The form comprises several sections requiring personal and financial details for eligibility determination.
fields
  • 1. Terms of Participation: Outlines the conditions and terms for participating in the program.
  • 2. Privacy Notice: Details how personal data will be collected, used, and protected.
  • 3. HIPAA Authorization: Consents to the use and disclosure of the patient's protected health information.
  • 4. Enrollment Form: Requires patients to provide detailed information including insurance and financial data.
  • 5. Prescriber's Section: To be filled out by the prescriber with prescription details and confirmation of accuracy.
  • 6. Submission Instructions: Provides guidelines on how and where to submit the completed form.

What happens if I fail to submit this form?

Failing to submit the form may result in ineligibility for the AbbVie Patient Access Support programs.

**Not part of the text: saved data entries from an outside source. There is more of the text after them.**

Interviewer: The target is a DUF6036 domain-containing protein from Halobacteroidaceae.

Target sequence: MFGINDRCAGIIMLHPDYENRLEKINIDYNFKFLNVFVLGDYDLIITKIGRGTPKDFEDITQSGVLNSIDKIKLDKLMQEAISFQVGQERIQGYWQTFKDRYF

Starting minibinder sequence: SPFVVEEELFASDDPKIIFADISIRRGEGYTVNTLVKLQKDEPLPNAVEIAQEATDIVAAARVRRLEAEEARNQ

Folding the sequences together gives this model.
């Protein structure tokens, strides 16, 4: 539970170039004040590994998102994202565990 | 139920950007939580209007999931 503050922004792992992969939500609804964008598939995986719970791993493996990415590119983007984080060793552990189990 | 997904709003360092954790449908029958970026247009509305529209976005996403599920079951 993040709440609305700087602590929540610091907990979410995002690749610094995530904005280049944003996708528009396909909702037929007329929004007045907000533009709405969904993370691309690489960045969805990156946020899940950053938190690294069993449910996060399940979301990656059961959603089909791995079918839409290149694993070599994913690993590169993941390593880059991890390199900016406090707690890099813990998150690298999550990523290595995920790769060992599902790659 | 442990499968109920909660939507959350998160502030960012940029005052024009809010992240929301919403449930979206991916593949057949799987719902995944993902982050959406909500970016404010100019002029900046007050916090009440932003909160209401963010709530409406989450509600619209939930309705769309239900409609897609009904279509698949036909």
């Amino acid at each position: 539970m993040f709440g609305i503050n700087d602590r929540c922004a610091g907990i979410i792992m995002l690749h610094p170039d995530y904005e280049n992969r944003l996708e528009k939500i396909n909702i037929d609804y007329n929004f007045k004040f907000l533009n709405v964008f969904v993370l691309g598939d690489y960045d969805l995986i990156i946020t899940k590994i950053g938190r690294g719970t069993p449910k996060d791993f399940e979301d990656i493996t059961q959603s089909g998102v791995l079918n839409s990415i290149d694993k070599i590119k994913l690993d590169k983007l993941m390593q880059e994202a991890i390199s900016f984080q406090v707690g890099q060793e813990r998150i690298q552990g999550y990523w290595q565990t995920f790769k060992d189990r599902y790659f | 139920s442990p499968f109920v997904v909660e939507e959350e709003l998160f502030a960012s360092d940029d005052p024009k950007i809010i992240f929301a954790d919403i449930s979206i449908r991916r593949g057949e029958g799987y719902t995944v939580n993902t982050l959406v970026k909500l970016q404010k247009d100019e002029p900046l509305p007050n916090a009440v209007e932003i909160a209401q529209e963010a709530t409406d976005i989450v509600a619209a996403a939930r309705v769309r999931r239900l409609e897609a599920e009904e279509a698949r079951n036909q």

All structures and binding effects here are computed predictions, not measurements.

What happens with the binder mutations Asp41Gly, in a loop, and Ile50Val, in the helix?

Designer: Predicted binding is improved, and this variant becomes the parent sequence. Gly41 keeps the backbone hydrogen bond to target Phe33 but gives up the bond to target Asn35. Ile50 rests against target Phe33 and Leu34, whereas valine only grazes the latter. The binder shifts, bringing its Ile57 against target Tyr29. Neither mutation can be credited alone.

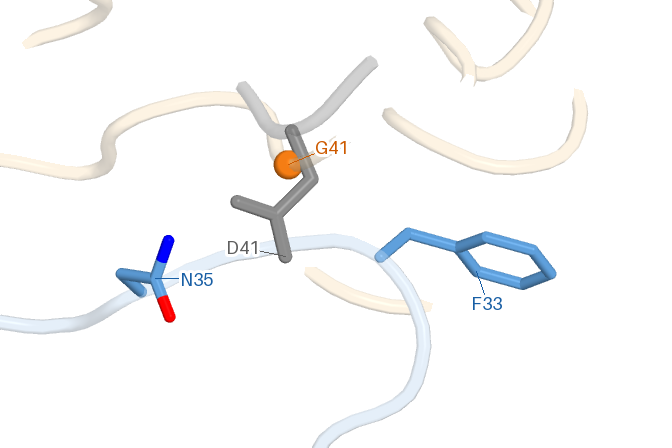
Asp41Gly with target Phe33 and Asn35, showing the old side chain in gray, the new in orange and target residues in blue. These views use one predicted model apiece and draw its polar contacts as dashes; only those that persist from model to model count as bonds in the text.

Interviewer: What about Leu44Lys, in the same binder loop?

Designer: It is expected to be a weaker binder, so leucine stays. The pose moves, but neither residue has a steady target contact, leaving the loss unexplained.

  • Ineligibility for Financial Assistance: You may not receive the financial support needed for your medication.
  • Interruption of Medication Access: Problems submitting forms can lead to delays or halts in medication access.

How do I know when to use this form?

Use this form whenever you need to apply for or renew your participation in AbbVie's Patient Access Support programs.
fields
  • 1. Enrollment: For initial enrollment in the financial assistance program.
  • 2. Re-Enrollment: To renew participation when the term expires.
  • 3. Updating Information: If there are any changes in your insurance or financial information.
  • 4. Appealing Denials: When facing a denial and you need support with re-evaluation.
  • 5. Adding Prescriptions: To add new or additional prescription under the program.